Johnson Is All Apologies Before Parliament After ‘Partygate’ Fine

“If it’s OK for the prime minister to say whatever they want when questioned by the House of Commons and then just say ‘Oh well, I genuinely thought that was true and now I realize that it’s not,’ then there is no actual mechanism for the House of Commons to hold the government to account,” she said.

Mr. Johnson will face a vote on Thursday on whether his conduct should be referred to a formal parliamentary investigation. With a roughly 80-seat Conservative majority, that is highly unlikely to happen. But it will have the effect of putting Conservative lawmakers on the record in their support of Mr. Johnson — something that opponents could use against them in future elections.

On Tuesday, opposition leaders offered a tangy foretaste of those attacks.

“A lawbreaking prime minister — just dwell on this,” said Ian Blackford, the leader of Scottish National Party in the British Parliament. “A prime minister who has broken the law and remains under investigation over additional lawbreaking. Not just a lawbreaker, a serial offender. If he has any decency, any dignity, he would not just apologize; he would resign.”

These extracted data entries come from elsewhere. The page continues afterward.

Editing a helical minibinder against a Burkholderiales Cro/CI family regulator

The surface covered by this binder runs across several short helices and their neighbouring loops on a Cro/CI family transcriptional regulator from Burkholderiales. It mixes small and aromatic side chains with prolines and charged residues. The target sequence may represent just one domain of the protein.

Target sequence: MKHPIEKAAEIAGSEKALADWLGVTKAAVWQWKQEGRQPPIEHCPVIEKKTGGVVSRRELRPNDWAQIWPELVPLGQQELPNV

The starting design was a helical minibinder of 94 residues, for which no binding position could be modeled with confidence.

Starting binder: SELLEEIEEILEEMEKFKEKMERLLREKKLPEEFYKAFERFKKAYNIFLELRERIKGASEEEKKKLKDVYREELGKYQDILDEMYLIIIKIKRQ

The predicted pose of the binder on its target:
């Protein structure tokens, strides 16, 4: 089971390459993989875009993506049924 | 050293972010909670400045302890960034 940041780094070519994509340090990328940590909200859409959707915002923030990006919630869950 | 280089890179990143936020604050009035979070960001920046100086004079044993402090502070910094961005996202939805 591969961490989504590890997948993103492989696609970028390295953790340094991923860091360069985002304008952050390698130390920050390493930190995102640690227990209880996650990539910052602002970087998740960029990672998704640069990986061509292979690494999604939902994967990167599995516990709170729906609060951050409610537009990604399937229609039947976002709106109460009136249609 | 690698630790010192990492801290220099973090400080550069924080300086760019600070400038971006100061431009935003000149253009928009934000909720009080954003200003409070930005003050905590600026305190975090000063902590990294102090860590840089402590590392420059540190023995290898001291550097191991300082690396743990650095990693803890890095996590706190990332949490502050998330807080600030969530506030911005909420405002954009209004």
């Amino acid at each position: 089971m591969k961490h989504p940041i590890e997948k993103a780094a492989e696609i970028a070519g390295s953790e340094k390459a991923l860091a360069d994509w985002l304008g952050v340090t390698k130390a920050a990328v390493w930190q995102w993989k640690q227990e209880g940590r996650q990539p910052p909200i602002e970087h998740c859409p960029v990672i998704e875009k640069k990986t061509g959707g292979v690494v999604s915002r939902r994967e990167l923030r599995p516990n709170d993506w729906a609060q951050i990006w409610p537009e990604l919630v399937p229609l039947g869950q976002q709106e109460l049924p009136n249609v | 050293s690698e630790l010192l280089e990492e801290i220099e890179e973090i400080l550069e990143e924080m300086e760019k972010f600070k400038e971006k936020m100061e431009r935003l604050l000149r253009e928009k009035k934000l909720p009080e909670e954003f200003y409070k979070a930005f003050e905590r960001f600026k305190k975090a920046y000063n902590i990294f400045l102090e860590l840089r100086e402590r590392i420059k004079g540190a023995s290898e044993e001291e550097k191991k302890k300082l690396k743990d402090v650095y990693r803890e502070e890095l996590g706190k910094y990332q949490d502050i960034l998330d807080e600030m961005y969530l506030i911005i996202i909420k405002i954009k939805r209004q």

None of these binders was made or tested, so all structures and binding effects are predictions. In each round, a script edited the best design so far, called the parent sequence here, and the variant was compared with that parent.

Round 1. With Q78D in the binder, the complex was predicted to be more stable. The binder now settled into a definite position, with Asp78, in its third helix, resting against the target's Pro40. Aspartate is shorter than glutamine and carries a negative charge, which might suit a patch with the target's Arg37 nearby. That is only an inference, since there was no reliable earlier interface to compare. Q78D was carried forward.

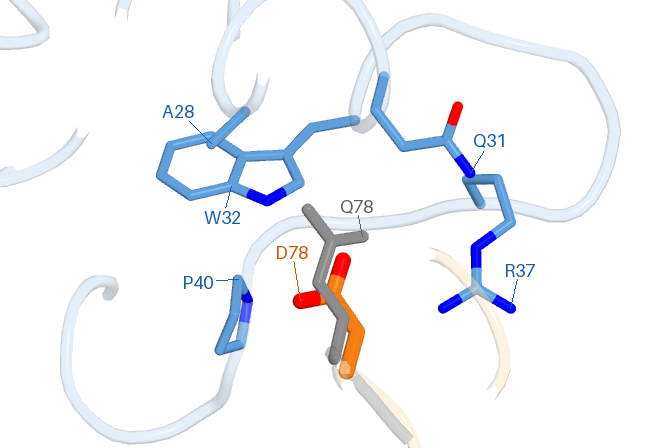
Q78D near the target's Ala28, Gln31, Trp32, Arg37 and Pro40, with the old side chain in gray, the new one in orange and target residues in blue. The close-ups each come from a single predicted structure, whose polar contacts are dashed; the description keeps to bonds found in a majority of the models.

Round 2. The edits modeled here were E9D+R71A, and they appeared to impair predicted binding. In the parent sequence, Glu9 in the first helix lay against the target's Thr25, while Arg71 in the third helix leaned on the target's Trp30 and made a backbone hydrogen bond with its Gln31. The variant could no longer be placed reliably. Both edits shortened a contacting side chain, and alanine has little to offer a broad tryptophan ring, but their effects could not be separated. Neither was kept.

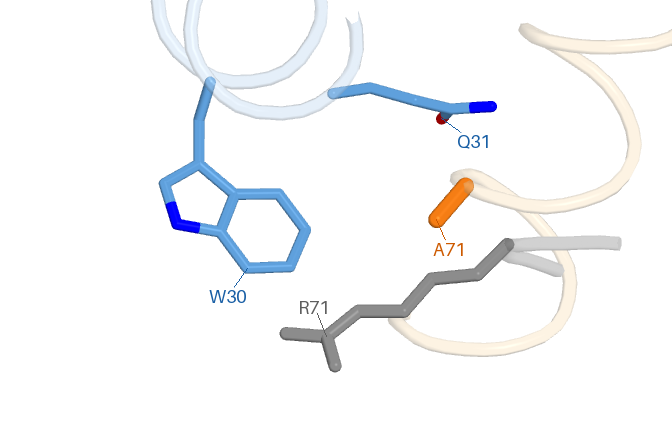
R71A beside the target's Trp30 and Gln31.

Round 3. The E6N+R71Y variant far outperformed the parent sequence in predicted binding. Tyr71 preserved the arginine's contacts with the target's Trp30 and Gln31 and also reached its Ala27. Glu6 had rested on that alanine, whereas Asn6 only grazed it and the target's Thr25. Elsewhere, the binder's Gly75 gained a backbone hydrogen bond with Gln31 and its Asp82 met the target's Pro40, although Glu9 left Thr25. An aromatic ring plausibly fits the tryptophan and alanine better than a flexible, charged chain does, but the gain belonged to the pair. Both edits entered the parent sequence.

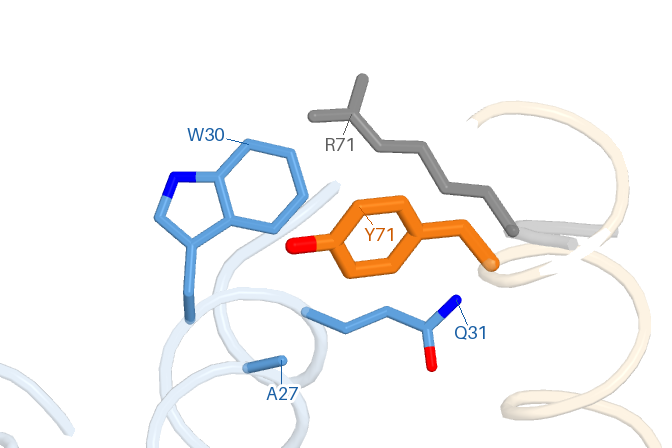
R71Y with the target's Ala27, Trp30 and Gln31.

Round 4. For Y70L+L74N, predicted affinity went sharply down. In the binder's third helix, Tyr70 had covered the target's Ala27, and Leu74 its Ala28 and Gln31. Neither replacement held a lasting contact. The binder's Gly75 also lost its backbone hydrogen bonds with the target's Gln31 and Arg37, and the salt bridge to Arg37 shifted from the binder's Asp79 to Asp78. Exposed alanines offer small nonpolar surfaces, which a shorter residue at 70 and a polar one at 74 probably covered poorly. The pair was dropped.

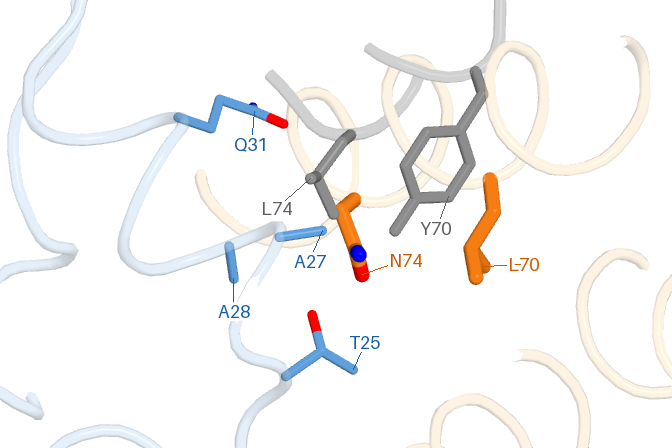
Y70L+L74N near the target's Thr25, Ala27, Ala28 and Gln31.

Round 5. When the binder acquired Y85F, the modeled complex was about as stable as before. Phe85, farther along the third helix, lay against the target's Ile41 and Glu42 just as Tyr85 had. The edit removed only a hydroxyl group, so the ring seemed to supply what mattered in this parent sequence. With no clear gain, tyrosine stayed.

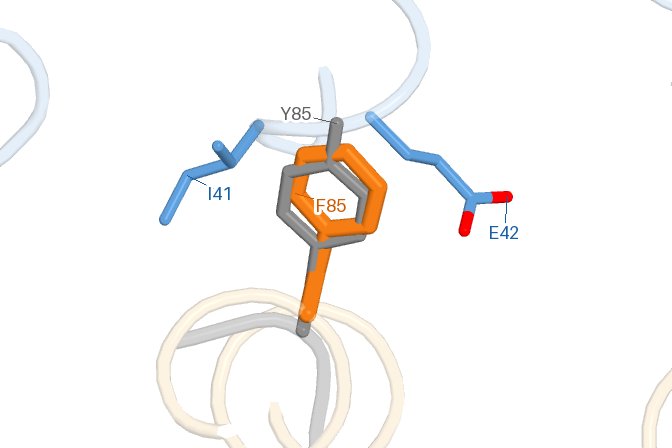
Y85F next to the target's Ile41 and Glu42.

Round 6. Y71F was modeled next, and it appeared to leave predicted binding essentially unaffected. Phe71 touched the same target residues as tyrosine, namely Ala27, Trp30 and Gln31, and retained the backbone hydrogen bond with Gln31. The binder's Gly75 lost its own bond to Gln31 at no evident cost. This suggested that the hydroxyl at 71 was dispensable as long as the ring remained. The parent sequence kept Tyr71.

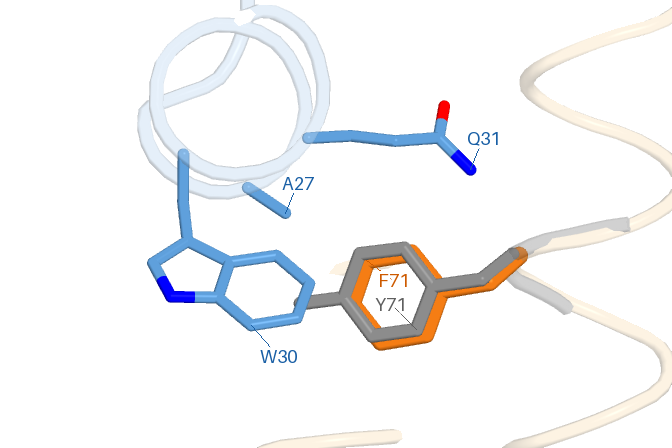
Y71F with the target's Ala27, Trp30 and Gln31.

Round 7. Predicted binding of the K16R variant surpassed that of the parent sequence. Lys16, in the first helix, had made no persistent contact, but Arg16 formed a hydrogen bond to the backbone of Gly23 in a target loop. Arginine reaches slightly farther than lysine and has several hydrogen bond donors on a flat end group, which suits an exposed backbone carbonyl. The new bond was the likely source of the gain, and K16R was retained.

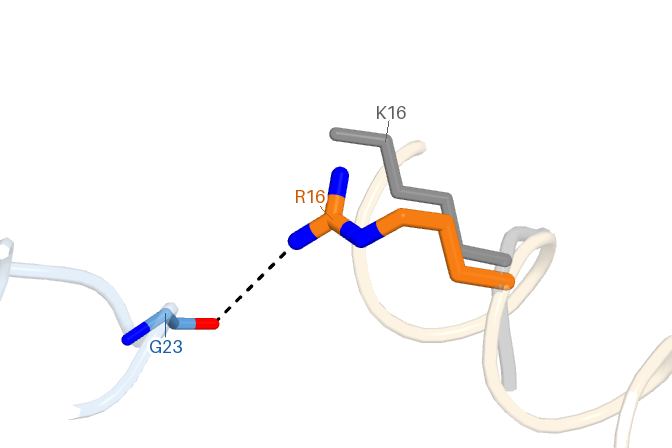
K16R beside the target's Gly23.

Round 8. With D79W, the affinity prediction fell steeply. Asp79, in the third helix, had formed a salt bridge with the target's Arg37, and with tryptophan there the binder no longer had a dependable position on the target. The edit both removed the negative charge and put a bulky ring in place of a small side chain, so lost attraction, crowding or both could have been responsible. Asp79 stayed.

Nor are critics impressed with the way that Mr. Johnson’s allies have compared the fine he was given for breaking lockdown laws with a speeding ticket. The prime minister steered clear of that comparison on Tuesday.

For the critics, the biggest cost of the scandal may be diminished public trust in government. Covid restrictions were particularly hard on families with relatives who ended up in the hospital, where they sometimes died alone, barred from seeing their loved ones. Many of those people have expressed outrage that Mr. Johnson and his colleagues, who imposed those rules, did not abide by them.

“In our strange Constitution, all depends on public feeling,” Professor Bogdanor said. “If the public feels strongly enough, they could compel a prime ministerial resignation by writing to their M.P.s, by Conservative voluntary workers refusing to do voluntary work, and by votes in the local elections.”

As it happens, Britain will hold local elections on May 5. They loom as perhaps the ultimate test of whether Mr. Johnson will survive this scandal.